This year marks the 150th anniversary of Appomattox. In recent times, academics studying the Civil War have reached a striking degree of consensus about how that war should be understood, and its practical implications today. Sadly, that consensus has one enormous omission.
Overwhelmingly, scholars agree that the war was about the defense and preservation of slavery, so that any and all rival interpretations—such as states’ rights or conflicts over the tariff—are dismissed as diversions. This was no mere War Between the States, but a naked struggle between good against evil. If that’s true, that is a potent statement for today’s politics of commemoration. States and cities will come under enormous and increasing pressure to remove any memories of soldiers or politicians who fought only for such unspeakable oppression. Who can defend the defenders of slavery?
So absolute has this view become that the most visible historians openly mock any rival theories. You believe in the states’ rights argument, they ask?
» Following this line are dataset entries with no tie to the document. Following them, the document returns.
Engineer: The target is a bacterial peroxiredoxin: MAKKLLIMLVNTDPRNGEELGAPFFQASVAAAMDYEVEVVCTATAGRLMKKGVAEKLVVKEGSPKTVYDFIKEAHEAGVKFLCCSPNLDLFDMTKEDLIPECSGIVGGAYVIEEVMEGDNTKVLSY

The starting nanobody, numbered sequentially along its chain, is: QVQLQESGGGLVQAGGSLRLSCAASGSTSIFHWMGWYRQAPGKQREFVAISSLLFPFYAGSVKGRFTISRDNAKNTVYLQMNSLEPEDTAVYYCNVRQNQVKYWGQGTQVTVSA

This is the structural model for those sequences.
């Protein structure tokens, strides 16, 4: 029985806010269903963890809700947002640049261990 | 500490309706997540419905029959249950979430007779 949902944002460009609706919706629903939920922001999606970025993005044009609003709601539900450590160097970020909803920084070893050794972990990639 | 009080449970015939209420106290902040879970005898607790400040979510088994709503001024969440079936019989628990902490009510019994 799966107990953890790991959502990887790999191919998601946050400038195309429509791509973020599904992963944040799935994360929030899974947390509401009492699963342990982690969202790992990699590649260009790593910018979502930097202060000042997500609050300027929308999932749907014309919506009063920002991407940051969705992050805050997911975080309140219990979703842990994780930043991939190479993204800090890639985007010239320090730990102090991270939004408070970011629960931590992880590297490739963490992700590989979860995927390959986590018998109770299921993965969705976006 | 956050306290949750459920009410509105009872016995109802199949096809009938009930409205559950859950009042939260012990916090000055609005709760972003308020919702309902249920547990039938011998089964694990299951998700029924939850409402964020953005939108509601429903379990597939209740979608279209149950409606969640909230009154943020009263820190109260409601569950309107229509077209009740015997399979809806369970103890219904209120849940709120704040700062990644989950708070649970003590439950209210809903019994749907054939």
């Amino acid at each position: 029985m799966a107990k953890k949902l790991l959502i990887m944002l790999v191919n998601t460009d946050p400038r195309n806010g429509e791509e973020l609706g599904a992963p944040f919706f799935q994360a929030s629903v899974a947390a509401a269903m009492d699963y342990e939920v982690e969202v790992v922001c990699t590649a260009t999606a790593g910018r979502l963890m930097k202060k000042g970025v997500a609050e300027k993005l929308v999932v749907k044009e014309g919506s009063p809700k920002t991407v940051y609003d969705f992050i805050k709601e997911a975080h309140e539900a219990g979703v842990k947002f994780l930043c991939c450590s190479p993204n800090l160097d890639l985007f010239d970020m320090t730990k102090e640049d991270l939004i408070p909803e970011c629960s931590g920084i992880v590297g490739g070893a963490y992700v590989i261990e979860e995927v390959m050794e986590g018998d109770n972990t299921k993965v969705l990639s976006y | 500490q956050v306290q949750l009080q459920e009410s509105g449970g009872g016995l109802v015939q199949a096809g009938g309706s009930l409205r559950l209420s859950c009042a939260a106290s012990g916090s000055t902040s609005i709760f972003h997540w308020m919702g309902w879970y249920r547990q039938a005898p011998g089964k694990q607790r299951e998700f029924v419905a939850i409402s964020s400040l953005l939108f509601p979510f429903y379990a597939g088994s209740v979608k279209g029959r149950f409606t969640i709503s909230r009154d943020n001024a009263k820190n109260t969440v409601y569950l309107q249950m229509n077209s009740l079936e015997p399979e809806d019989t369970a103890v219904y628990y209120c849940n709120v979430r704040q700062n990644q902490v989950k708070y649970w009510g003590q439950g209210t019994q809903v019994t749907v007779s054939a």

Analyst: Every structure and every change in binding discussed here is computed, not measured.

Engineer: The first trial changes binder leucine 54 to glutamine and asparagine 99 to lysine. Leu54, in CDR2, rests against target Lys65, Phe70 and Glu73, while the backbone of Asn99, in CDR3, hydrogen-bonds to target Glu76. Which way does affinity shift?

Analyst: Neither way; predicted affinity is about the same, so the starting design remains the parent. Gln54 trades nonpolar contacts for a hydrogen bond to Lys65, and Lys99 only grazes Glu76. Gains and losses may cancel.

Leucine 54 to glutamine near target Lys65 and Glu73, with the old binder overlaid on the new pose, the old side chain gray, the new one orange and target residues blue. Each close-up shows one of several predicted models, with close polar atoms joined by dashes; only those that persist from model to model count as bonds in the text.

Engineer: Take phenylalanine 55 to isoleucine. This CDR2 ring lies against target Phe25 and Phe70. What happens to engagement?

Then name just one states’ rights issue unrelated to slavery that sparked the war. And explain, please, if it believed so passionately in local rights, why the Confederacy became such an aggressively centralized and interventionist state, far more so than the North? In reality, the war began and ended as a conflict over slavery. Only an issue as explosive as slavery could have fueled passions fiery enough to provoke a war that killed 750,000. Or so we are told.
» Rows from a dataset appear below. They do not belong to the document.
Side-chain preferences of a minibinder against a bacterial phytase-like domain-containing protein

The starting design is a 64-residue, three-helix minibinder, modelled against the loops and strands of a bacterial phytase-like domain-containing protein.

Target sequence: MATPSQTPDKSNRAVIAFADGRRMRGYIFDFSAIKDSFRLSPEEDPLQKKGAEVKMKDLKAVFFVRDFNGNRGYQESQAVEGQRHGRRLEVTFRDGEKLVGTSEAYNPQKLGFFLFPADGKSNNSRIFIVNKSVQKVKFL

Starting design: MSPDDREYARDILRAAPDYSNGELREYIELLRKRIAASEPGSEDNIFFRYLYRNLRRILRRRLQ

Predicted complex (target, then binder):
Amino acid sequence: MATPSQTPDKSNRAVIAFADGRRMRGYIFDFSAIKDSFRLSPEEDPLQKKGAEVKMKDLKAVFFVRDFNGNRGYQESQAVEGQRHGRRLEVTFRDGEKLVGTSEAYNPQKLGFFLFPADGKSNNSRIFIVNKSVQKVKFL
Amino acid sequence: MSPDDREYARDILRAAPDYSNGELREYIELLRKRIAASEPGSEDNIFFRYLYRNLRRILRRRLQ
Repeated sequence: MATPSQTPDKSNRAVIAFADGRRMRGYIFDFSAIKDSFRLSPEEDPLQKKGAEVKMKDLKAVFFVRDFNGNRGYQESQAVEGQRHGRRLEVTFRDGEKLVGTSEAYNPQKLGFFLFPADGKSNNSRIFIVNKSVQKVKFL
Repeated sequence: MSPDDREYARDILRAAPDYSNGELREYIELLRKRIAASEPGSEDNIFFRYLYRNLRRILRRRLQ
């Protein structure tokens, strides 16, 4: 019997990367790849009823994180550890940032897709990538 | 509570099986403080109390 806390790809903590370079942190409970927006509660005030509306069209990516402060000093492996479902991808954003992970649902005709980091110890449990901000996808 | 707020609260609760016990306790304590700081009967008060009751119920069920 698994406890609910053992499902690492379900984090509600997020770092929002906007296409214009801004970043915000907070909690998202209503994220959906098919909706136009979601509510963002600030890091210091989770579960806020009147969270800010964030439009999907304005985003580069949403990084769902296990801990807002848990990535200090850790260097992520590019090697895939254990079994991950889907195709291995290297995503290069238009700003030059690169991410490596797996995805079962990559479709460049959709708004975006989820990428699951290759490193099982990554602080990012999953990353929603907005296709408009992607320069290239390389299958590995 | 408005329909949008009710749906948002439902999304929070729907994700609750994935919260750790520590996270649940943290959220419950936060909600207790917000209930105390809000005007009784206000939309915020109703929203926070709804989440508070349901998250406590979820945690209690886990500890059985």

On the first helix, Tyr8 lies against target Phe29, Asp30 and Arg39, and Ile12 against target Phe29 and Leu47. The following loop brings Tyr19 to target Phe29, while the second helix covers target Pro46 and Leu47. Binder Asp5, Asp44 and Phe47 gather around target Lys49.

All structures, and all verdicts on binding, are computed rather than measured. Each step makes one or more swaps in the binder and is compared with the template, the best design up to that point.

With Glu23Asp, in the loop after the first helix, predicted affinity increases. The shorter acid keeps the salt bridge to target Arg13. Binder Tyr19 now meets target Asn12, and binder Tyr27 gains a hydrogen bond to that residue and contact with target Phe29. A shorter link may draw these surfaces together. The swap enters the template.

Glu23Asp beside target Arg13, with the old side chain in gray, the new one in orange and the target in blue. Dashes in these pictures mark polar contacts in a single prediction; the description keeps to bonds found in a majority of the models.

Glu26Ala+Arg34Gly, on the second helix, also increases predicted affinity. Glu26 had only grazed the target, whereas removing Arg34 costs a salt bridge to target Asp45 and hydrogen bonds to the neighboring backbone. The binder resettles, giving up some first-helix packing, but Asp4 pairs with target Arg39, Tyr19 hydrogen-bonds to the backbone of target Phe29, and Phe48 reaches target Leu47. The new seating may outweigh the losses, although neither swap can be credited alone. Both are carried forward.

Slavery, obviously, marked the critical dividing line in the war, and without that conflict, war would never have come. But was it the only issue? We might turn the states’ rights question on its head. Was slavery the central issue for the North in 1861? Clearly not. Lincoln’s administration strove desperately to avoid any sense that the federal government was fighting an abolitionist war, because they knew that any war framed in those terms could never command a majority of Northern opinion.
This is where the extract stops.